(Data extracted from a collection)
────────────────
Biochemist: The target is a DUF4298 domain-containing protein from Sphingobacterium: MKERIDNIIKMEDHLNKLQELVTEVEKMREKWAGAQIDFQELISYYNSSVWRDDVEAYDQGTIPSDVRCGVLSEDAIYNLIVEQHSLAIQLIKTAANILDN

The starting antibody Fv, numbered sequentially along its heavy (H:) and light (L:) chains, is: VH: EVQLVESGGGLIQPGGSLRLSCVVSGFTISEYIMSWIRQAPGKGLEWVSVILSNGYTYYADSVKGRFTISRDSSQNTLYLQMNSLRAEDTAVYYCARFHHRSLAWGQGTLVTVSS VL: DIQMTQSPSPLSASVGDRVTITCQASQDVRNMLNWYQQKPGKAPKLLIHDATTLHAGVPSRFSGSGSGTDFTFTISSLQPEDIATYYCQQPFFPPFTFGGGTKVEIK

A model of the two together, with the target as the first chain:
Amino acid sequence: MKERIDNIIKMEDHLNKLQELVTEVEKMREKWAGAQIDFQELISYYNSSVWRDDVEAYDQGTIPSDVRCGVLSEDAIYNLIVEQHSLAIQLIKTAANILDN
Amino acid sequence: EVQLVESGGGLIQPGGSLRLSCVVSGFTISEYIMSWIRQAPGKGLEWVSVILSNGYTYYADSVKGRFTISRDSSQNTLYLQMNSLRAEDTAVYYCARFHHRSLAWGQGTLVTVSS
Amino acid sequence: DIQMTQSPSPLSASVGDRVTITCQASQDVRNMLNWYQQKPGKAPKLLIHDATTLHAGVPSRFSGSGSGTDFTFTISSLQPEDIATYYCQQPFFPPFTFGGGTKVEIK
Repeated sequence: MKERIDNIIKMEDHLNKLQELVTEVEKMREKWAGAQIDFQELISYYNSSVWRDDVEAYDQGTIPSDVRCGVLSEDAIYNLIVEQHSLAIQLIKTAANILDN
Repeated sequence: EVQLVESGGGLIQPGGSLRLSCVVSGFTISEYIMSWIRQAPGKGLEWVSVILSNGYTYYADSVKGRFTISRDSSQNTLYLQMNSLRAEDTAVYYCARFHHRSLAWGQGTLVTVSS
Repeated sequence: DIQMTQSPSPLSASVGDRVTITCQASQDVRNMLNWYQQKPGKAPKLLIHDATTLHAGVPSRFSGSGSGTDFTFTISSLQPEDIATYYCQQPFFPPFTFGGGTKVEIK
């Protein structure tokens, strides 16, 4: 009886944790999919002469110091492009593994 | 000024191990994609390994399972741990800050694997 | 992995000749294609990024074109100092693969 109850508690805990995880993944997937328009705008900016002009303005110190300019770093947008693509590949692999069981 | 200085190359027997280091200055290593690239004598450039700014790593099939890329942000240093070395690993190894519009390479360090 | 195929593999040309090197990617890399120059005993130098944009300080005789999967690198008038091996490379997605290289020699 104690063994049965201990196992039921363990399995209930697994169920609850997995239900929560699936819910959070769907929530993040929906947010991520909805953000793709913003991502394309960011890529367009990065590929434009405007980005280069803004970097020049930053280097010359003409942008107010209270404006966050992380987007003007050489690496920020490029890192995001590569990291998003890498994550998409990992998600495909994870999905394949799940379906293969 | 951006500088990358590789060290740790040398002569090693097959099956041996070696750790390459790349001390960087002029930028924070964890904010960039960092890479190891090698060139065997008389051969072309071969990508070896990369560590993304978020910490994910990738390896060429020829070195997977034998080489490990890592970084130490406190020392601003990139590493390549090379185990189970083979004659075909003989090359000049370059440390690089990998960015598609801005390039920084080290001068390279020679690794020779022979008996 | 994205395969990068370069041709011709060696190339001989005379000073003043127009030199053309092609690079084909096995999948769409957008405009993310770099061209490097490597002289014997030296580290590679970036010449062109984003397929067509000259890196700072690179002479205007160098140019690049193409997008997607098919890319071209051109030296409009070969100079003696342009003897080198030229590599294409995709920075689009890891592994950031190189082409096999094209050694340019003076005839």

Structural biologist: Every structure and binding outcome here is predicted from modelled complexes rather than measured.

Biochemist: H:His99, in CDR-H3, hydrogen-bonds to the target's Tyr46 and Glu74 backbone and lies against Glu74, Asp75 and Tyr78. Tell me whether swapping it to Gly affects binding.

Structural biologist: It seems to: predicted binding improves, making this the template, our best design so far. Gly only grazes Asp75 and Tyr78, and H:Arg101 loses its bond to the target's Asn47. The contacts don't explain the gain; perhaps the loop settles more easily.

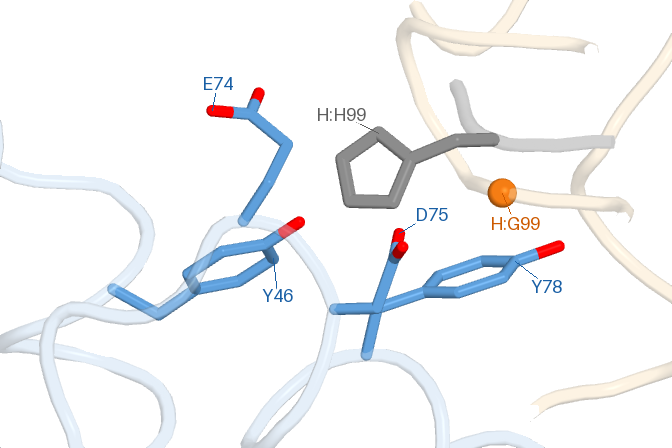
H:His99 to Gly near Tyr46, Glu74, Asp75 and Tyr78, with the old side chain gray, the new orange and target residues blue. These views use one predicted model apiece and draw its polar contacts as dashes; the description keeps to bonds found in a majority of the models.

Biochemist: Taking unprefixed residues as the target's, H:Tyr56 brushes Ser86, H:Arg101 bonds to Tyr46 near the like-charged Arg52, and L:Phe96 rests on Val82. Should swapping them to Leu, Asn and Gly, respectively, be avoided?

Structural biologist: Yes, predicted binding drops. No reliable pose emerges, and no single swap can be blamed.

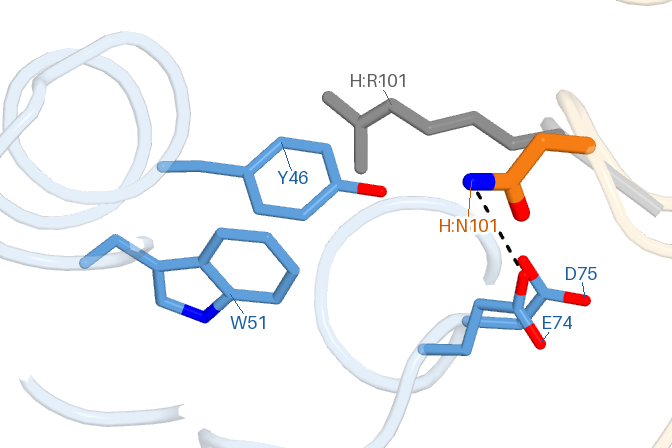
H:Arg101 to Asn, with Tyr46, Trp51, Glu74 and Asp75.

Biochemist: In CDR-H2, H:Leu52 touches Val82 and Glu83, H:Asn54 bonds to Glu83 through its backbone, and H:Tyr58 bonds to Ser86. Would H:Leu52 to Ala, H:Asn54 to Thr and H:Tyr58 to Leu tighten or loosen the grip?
────────────────
_EXERCISE_.
Look through the entries above; find each line with the word "near" and copy it.

_SOLUTION TO THE EXERCISE_.
H:His99 to Gly near Tyr46, Glu74, Asp75 and Tyr78, with the old side chain gray, the new orange and target residues blue. These views use one predicted model apiece and draw its polar contacts as dashes; the description keeps to bonds found in a majority of the models.
Biochemist: Taking unprefixed residues as the target's, H:Tyr56 brushes Ser86, H:Arg101 bonds to Tyr46 near the like-charged Arg52, and L:Phe96 rests on Val82. Should swapping them to Leu, Asn and Gly, respectively, be avoided?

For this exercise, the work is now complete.